В орнаментальных полосах или заглавных буквах классические мотивы — яйцевидно-остролистые узоры,
пальметты, виноградная лоза и аканф — стали снова утверждаться в противовес абстрактным переплетениям
и схематизированным животным орнаментам островного или «меровингского» искусства; в изображениях
фигур и предметов художники в первую очередь восприняли то положительное отношение к природе, которое было характерно для классического искусства. Более прогрессивные мастера пытались воспринимать человеческое тело как организм, подвластный законам анатомии и физиологии; пространство — как трехмерную среду (один каролингский миниатюрист предвосхитил искусство XII и XIII столетий, заимствовав из раннехристианского образца настоящий интерьер с потолком, сокращающимся по всем правилам;) и, наконец, свет как то, что определяет собою видимую поверхность твердых тел. Словом, они добивались своего рода правдоподобия, которое давно уже отсутствовало в западноевропейском искусстве. Англосаксонские школы были на высоте не тогда, когда они пытались равняться на запоздалый натурализм позднесредиземноморского искусства, но когда сводили фигуры и их окружение к великолепному строгому узору плоскостей и линий; лишь в виде исключения две эти противоположности совпадали — в таких островных рукописях, как Евангелие конца VIII века из Ватиканской библиотеки и, главное, знаменитый Codex aureus в Стокгольме. Но когда материковый миниатюрист, способный соревноваться с лучшими произведениями ювелирного искусства в таких чудесах абстрактного рисунка и пламенеющего цвета, как заглавный лист рукописи св. Августина середины VIII века из Национальной библиотеки в Париже, вступал в область повествовательной изобразительности, результаты были неудовлетворительными, если не сказать смехотворными, как например, фигуры евангелистов в Евангелии Гундохина 754 года. Если сравнить с ними евангелистов в венском «Schatzkammer Evangeliar», главном произведении так называемой «дворцовой школы» Карла Великого, то они производят такое сильное псевдоантичное впечатление, что их даже приписывали византийским мастерам, настолько мощна пластика их тел под белыми одеждами, настолько изящно они выделяются на фоне пейзажа, который был назван «импрессионистическим». Мифологические фигуры, олицетворяющие планеты и созвездия в таких «Aratea», как «Codex Vossianus Latinus 79» из Лейденской университетской библиотеки, могли бы сойти с помпейской фрески.

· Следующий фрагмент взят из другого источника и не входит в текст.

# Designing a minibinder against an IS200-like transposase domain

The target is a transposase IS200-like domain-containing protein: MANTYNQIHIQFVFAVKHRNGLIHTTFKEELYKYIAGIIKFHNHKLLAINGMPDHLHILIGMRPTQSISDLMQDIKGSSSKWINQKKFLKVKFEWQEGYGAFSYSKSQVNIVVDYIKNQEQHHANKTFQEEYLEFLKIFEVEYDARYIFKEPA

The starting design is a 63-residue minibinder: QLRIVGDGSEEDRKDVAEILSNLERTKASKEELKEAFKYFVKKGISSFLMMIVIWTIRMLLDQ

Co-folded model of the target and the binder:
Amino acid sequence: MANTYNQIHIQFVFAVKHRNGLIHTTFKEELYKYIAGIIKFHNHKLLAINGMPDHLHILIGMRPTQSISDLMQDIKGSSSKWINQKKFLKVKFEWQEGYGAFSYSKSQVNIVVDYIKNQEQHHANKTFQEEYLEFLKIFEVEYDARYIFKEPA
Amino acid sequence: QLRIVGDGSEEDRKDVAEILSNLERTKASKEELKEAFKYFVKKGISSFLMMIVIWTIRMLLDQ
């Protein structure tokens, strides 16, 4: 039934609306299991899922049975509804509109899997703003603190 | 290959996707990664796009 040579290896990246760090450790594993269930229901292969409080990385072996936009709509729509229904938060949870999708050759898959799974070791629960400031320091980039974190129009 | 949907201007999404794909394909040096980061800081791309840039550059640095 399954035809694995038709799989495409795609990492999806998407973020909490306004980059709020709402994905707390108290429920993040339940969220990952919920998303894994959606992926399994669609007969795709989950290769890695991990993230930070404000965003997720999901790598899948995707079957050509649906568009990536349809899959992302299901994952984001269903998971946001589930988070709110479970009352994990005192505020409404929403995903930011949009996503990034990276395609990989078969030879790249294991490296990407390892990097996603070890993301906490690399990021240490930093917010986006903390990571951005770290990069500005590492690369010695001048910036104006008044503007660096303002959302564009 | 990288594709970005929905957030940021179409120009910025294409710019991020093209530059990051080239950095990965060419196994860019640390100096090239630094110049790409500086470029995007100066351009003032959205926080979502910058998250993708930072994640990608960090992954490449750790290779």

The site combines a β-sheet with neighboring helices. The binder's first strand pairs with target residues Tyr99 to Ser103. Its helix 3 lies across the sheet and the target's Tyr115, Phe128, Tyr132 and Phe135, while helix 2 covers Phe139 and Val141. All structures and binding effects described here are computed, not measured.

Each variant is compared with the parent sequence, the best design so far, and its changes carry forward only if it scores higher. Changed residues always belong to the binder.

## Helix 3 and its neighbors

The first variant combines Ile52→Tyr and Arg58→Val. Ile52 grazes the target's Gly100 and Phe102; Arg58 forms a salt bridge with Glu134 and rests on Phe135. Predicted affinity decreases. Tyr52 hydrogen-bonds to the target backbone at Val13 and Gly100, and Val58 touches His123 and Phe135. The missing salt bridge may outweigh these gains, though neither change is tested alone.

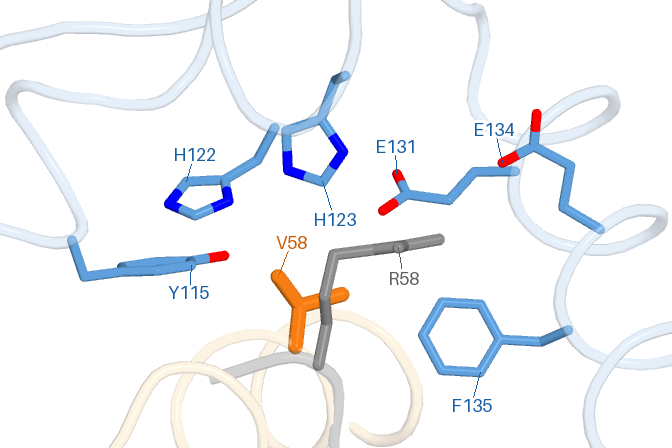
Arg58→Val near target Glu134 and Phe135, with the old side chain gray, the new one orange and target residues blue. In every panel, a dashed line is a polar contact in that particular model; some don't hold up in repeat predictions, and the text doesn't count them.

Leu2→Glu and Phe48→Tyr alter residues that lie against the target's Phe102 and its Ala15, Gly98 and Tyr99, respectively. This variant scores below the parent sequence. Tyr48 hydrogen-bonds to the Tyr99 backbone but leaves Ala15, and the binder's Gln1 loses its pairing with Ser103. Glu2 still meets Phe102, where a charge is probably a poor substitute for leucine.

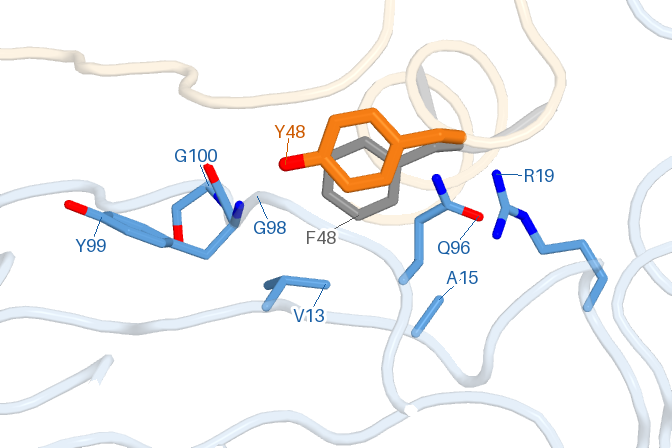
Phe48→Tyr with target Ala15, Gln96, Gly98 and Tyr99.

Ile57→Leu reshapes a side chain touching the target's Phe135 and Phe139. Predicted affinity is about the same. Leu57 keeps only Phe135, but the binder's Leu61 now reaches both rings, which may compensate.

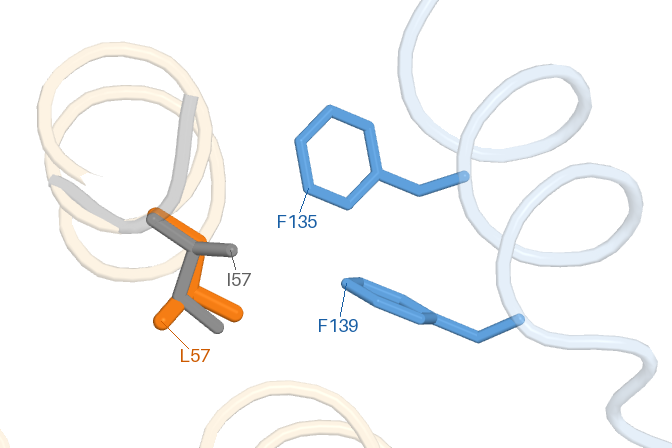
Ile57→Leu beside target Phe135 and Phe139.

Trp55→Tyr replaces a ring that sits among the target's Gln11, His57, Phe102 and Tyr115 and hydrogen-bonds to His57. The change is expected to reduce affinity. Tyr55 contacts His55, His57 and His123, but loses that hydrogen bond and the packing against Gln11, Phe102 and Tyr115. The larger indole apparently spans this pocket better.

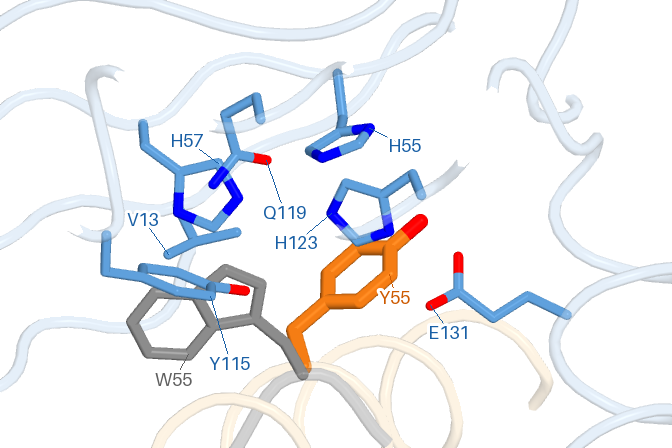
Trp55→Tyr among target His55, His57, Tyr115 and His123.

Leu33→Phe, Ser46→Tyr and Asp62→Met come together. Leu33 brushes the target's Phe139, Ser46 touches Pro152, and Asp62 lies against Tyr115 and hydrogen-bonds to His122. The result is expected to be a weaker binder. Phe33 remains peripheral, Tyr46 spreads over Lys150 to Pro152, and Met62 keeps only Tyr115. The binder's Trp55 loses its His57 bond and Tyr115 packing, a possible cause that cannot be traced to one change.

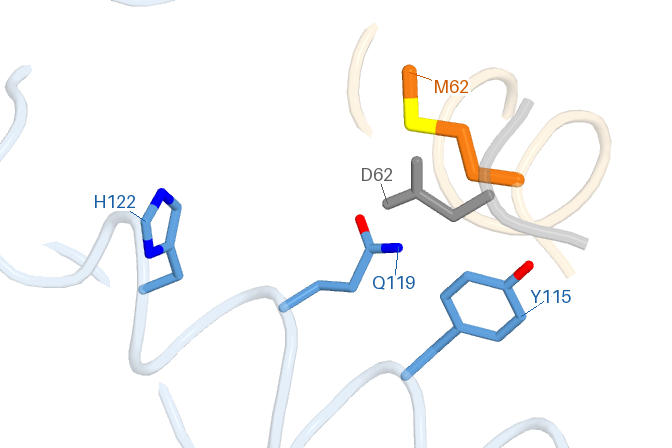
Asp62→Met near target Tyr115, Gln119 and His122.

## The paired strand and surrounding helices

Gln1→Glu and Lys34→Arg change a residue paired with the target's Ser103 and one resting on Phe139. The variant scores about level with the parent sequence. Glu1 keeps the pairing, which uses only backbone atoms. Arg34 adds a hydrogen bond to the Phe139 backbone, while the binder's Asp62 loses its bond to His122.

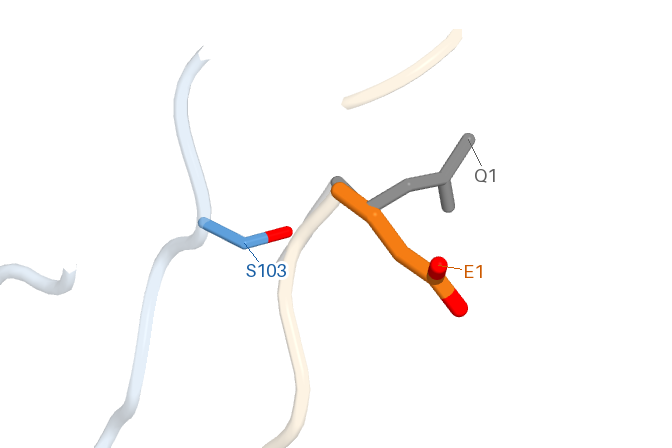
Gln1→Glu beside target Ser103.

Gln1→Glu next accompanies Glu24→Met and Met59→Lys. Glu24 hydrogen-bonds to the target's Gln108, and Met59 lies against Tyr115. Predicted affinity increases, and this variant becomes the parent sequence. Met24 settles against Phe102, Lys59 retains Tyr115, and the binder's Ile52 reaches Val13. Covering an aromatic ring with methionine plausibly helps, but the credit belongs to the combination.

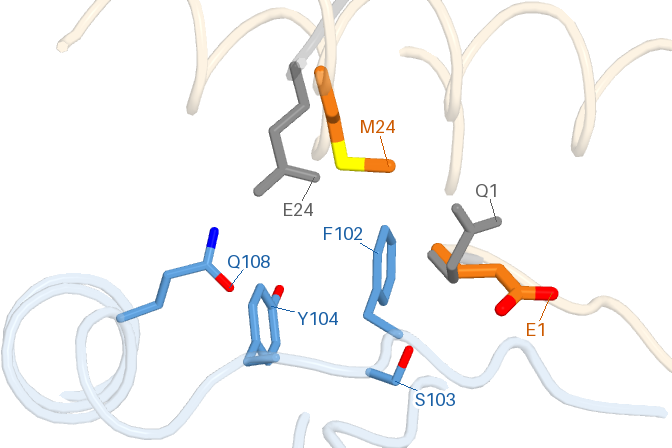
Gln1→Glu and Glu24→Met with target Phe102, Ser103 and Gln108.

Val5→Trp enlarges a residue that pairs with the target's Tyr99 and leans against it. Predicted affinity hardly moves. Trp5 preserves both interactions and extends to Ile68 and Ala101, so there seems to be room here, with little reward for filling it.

А воздушные ландшафты в Утрехтской псалтири 820-830 годов, уходящие в глубину волнистыми рядами холмов
с домиками auantica, с легкими, пронизанными светом деревьями, оживленные буколическими или
свирепыми зверями и другими классическими персонификациями, напоминают стенную живопись и лепные
Рельефы в римских виллах и дворцах. Эти мифологические фигуры и классические персонификации, с нашей точки зрения, являются, быть может, самой важной чертой Каролингского renovatio. Персонификации местностей, природных явлений, человеческих страстей и абстрактных понятий, а также столь привычные классические образы, как виктории, путти, тритоны и нереиды, продолжали играть свою роль в раннехристианском искусстве вплоть до начала VII столетия. Правда, к тому времени они уже сошли со сцены, и каролингские художники не только возобновили прерванную традицию, но и совершали новые экскурсы в область греко-римской иконографии. Помимо иллюстраций к «Психомахии» Пруденция (где борьба между Добродетелями и Пороками изображается по образцу римских батальных сцен, а Сладострастие появляется в облике Венеры, сопровождаемой Шутом и Купидоном), авторы миниатюр воспроизводили многочисленные картины вполне светского характера: миниатюры в научных трактатах по ботанике, зоологии, медицине или по эмблемам римских государственных учреждений, миниатюры к комедиям Теренция и к басням Эзопа, к календарям и энциклопедиям, а главное, к только что упоминавшимся астрономическим рукописям, которые более, чем какой-либо другой источник, передавали потомкам подлинный облик языческих богов и героев, имена которых были даны небесным светилам. Резчики по слоновой кости, создатели гемм и ювелиры ассимилировали различные классические образцы, с одной стороны, поставляя дополнительный материал для миниатюристов, а с другой — свободно используя их рисунки.Так каролингское искусство приобрело богатый и подлинный словарь того, на что я отныне буду ссылаться как на классические «образы»: фигуры или группы фигур классические не только по форме, что относится к бесчисленным мотивам, переданным античностью раннехристианскому искусству и как бы запасенным для Каролингского возрождения, но и по смыслу. Для Каролингского renovatio характерно то, что этим классическим «образам», включая «dramatis personae» пасторалей и божеств языческого пантеона, была предоставлена свобода вырваться из первоначального контекста, не утрачивая первоначальной природы. По крайней мере в одном случае (а таковых могло быть множество) каролингский «ivoirier» украсил футляр и ручку флабеллума (литургическое опахало, чтобы отгонять мух от священника, отправляющего
богослужение) сценами из «Эклог» Вергилия, едва ли подходящих для христианского истолкования.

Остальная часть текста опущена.